Deep Water Reservoirs
About the Course
The Pengrad Petroleum course offers a comprehensive exploration, not only delving into the foundational understanding of process sedimentology necessary for grasping deepwater systems but also imparting knowledge on identifying sediment gravity flows within sub-surface datasets. The instructor will facilitate the learning experience by providing a teaching collection comprising seismic lines, well-logs, borehole images, and core images. Participants will have hands-on opportunities to engage with these materials during practical exercises.
Course Objectives
Upon completing this course, participants will be equipped to:
- Analyze seismic data to distinguish between Mass Transport Complexes, Sediment Gravity Flows, and Contourites, and accurately predict Net: Gross values for each category.
- Interpret well-logs to differentiate between channels, lobes, mass transport complexes, and contourite deposits.
- Examine core samples to recognize the processes accountable for sedimentary structures, bedforms, and lithology. Utilize this information to ascertain deposition environments and the lateral continuity of reservoirs.
Course Content
– Introduction to Basin classification based on substrate
– Understanding the concept of confinement
– Overview of Sequence Stratigraphy
– Introduction to deepwater oil and gas exploration
– Global distribution of prospective deepwater areas
– Study of shelf morphology and mobile substrate basins
– Comprehension of the concept of confinement
– Sequence stratigraphy of deepwater petroleum systems
– Effects of relative sea-level fall on sediment gravity flows
– Exploration of canyon incision and longshore drift capture
– Identification and discussion of key surfaces like the Maximum Flooding Surface and Sequence Boundary in seismic, well-log, and core data
– Differentiation between autocyclic vs. allocyclic changes and their impact on reservoir distribution and architecture
– Study and application of predictive stratigraphic models such as Mike Gardner’s Build-Cut-Fill and Spill and Adjustment-Initiation-Growth-Retreat.
Deepwater Processes
- o Sediment Gravity Flows
- o Fluid Gravity Flows
- o Exercise on identification of common deepwater facies in borehole image logs and core
Process sedimentology of deepwater systems: fluid gravity vs sediment gravity flows, hypopycnites, hyperpycnites, debrites, contourites (bottom-current deposits), turbidites, hybrid beds, linked debrites, slurry flows, traction vs suspension bedforms, liquefaction and fluidization, mass transport complexes, slides vs slumps and the effects of processes on reservoir quality.

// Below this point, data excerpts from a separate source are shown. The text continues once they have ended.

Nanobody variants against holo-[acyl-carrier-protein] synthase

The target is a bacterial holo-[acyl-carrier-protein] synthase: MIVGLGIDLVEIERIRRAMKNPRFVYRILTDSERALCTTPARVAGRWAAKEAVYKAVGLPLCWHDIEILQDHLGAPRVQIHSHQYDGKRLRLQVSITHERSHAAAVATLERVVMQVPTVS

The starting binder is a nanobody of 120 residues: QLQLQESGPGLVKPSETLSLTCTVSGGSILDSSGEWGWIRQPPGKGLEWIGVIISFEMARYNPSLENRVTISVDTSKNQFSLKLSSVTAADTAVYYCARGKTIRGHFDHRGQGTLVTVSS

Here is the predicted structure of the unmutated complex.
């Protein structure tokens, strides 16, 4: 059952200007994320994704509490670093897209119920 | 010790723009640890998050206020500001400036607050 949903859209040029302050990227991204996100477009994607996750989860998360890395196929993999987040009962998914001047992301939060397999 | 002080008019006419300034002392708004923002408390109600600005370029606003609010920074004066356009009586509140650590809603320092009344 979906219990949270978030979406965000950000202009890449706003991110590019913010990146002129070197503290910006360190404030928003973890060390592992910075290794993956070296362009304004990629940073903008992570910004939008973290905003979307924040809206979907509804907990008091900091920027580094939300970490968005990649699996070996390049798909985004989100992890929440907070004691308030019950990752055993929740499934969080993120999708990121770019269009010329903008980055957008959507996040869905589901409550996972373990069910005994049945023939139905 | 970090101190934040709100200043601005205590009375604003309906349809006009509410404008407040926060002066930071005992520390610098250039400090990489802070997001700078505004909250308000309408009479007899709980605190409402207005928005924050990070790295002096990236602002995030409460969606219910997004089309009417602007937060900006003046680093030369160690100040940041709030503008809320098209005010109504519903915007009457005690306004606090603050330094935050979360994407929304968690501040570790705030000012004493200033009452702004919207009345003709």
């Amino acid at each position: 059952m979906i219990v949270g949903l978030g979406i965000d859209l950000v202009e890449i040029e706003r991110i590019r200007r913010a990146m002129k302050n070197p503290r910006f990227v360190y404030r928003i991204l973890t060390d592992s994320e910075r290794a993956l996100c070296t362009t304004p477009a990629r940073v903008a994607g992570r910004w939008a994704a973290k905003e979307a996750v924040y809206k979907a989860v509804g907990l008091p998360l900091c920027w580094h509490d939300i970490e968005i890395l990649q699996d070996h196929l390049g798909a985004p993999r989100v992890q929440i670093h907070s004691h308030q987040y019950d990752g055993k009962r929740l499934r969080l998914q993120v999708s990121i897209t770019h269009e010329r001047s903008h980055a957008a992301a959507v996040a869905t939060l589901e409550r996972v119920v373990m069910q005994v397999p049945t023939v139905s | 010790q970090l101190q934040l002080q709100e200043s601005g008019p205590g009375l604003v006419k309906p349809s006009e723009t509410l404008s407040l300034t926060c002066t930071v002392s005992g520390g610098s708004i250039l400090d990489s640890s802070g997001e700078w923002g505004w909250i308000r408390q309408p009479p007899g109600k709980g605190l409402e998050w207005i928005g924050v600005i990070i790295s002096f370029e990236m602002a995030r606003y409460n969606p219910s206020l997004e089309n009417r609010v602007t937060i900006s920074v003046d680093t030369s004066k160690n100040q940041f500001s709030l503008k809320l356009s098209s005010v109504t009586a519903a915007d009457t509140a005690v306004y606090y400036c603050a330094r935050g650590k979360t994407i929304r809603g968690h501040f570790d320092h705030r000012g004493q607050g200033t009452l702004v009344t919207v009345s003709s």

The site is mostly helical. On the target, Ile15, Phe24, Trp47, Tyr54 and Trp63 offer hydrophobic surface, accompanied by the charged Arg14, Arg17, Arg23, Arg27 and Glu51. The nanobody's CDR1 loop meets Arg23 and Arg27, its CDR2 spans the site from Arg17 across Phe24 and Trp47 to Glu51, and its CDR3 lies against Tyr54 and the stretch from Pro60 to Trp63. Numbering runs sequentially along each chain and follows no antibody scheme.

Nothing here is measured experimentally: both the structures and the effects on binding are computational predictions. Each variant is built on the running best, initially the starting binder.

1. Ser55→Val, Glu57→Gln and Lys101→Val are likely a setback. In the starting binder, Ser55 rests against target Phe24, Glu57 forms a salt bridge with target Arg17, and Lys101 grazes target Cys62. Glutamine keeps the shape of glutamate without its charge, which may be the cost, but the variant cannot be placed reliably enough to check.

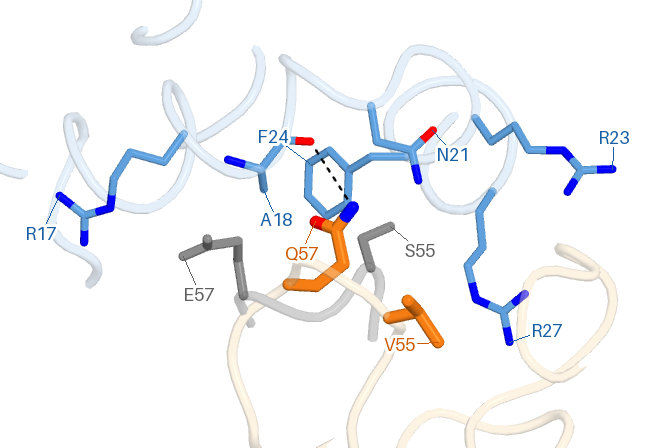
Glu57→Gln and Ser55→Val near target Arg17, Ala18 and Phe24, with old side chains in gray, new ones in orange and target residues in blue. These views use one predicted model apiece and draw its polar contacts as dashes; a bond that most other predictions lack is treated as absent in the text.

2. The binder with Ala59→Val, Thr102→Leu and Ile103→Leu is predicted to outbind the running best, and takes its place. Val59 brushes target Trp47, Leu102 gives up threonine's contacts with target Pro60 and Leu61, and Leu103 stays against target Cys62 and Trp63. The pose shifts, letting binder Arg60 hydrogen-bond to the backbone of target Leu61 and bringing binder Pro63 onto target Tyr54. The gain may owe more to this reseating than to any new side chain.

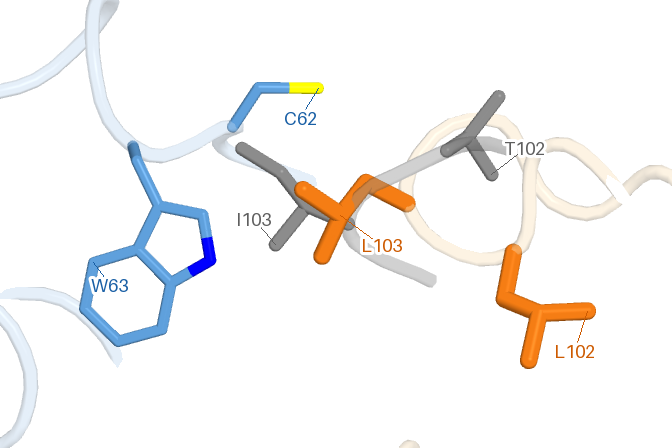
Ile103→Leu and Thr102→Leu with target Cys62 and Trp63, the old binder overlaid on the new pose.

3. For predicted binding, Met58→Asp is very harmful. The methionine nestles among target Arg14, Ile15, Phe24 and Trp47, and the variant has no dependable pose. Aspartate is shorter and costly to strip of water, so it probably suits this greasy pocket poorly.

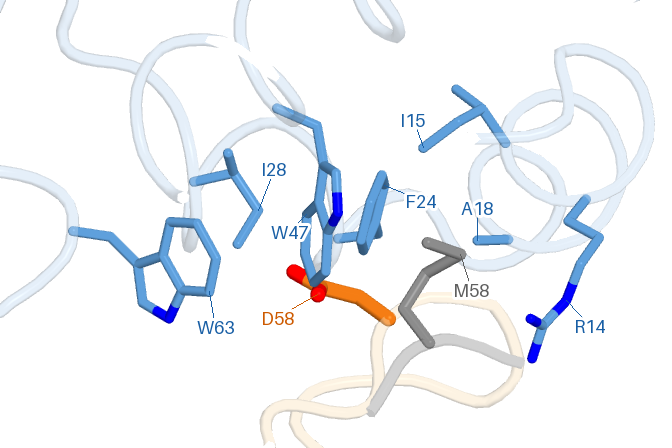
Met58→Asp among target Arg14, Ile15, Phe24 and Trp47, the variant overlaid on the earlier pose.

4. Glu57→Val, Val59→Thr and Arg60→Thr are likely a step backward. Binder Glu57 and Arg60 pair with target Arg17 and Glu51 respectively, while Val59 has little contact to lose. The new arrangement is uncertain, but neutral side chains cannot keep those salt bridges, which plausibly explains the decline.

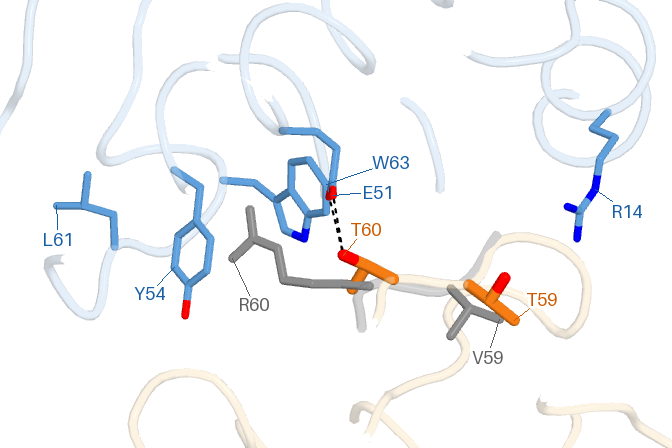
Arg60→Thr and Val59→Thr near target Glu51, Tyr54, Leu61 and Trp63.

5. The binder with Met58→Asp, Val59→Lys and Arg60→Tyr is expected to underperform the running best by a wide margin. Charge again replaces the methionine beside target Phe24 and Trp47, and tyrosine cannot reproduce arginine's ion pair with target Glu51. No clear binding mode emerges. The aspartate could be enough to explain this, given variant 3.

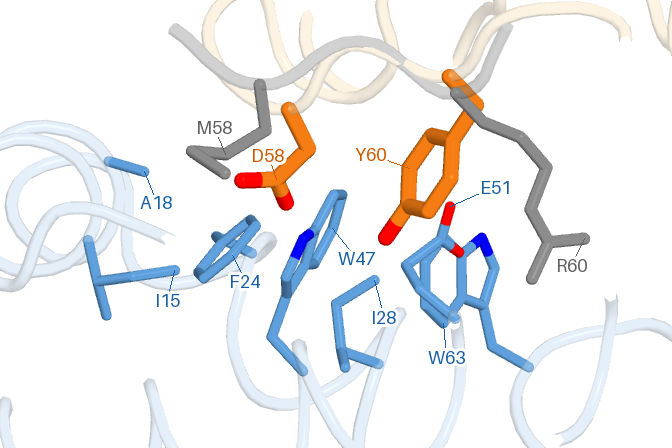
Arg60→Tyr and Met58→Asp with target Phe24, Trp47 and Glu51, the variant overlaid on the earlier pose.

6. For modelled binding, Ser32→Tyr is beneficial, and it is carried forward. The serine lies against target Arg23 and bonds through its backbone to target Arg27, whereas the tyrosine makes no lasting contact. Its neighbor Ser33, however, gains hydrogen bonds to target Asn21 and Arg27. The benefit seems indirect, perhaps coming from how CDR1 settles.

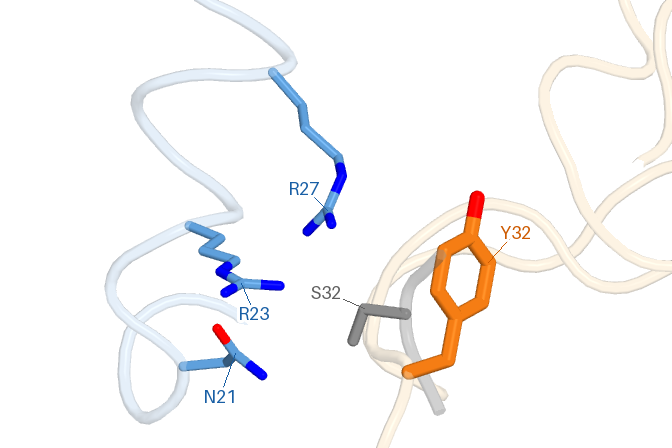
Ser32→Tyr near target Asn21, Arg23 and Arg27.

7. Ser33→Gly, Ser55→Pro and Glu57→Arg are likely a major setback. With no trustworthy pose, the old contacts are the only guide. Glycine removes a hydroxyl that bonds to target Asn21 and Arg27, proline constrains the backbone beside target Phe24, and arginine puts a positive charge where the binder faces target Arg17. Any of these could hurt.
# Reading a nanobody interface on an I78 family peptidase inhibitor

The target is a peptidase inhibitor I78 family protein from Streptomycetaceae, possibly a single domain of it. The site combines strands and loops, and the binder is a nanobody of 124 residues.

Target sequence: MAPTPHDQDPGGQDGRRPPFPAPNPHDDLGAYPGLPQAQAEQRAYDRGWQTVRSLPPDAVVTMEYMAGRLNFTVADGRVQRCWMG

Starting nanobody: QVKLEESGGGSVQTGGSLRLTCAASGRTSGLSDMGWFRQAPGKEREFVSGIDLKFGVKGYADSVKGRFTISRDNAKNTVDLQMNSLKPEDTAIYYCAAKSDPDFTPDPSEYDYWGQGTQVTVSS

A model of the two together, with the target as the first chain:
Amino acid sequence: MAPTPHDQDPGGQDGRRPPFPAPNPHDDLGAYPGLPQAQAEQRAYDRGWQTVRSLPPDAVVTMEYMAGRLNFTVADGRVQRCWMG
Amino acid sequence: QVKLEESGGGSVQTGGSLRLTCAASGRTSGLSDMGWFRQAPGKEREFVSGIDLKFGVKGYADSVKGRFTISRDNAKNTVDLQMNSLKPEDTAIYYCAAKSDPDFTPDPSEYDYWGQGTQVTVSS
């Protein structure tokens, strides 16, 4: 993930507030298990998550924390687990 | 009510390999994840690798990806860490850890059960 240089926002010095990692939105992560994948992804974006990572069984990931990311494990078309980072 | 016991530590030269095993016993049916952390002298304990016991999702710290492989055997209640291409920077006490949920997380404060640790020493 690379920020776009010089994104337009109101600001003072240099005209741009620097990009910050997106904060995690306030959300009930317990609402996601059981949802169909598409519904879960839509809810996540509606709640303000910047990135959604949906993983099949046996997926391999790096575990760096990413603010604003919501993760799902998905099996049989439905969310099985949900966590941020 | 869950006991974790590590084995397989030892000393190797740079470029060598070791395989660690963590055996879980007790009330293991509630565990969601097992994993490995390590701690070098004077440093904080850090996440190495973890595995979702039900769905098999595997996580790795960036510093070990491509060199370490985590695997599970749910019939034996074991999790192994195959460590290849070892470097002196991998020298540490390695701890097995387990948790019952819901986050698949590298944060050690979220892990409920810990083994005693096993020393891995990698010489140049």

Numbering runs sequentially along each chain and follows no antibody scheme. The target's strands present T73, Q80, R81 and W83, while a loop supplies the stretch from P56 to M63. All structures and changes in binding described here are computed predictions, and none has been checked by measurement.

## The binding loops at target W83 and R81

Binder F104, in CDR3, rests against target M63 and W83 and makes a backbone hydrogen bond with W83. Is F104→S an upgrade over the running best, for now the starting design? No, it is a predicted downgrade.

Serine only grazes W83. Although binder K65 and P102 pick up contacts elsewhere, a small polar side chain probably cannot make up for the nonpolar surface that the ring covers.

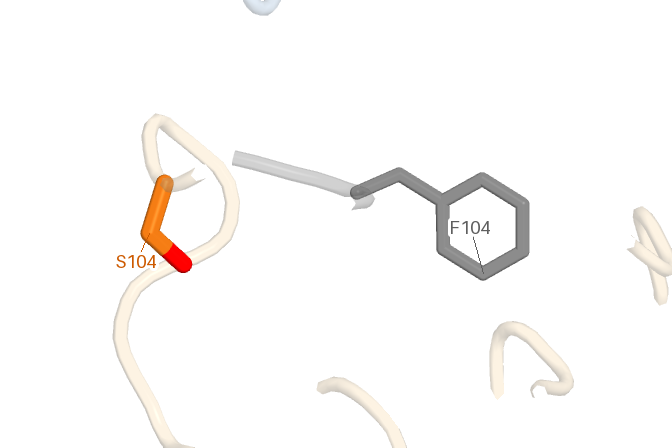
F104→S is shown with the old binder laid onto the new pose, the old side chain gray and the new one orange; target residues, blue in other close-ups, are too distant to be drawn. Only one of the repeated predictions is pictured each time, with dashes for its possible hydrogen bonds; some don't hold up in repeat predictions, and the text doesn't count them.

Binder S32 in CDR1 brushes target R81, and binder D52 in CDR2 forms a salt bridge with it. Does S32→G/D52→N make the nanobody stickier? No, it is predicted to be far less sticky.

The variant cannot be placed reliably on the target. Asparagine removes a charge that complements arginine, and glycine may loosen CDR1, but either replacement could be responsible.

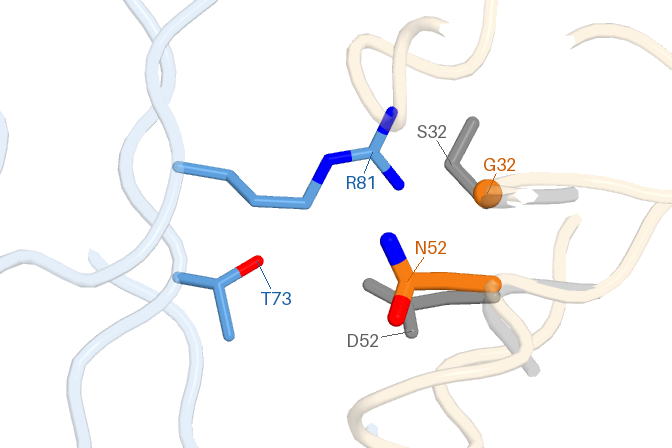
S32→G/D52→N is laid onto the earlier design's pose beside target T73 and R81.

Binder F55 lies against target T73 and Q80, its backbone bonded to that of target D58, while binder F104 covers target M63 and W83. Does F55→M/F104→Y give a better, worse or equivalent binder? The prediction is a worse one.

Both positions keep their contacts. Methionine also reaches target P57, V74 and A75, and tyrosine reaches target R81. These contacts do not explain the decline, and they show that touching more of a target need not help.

During this session you will learn how to identify deepwater processes by looking at core data and how to use the Kneller-Branney matrix to predict the occurrence of reservoir quality sands in your basin.
Channels
- o Deepwater channel hierarchy
- o Channel evolution
- o Levees
Deepwater Channel storeys, elements, complexes and complex sets (hierarchy), fill, architecture, evolution, channel-axis vs channe l-margin facies, recognition in outcrop, core, well-logs and seismic, assigning risk to drilling deepwater channels, confined vs poorly confined and organized vs disorganized channel belts and the preservation of reservoir quality sands, processes of flow-stripping, elutriation and flow-filtering, differentiating external vs internal levees in deepwater channel levee systems.
Lobes
- o Lobe hierarchy
- o Facies belts
- o Correlation methods for deepwater sands
Deepwater lobe beds, lobe elements, lobes, lobe complexes and fans (hierarchy), axis vs fringe facies, architecture, evolution, recognition in outcrop, core, well-logs and seismic. Mud-rich, Sand-rich and Mixed-systems and their characteristics, flow efficiency and its relationship to basin morphology, compensation stacking, changes in reservoir thickness and quality because of lateral and down-dip facies change.
Exploration and Development
- o Seismic Sequence and Facies Analysis
- o Selection of suitable analogs
- o Geomodelling How to approach deepwater reservoirs from exploration to development, systematic approach in seismic interpretation of deepwater sedimentary successions, sequence analysis, seismic facies analysis, classification of your deepwater system, selecting modern and ancient analogs, seeking expertise, steps in creating geomodels: creation of facies logs, deriving geometric data such as channel thickness and width, sinuosity, and choosing the best algorithm for modeling deepwater architectural elements.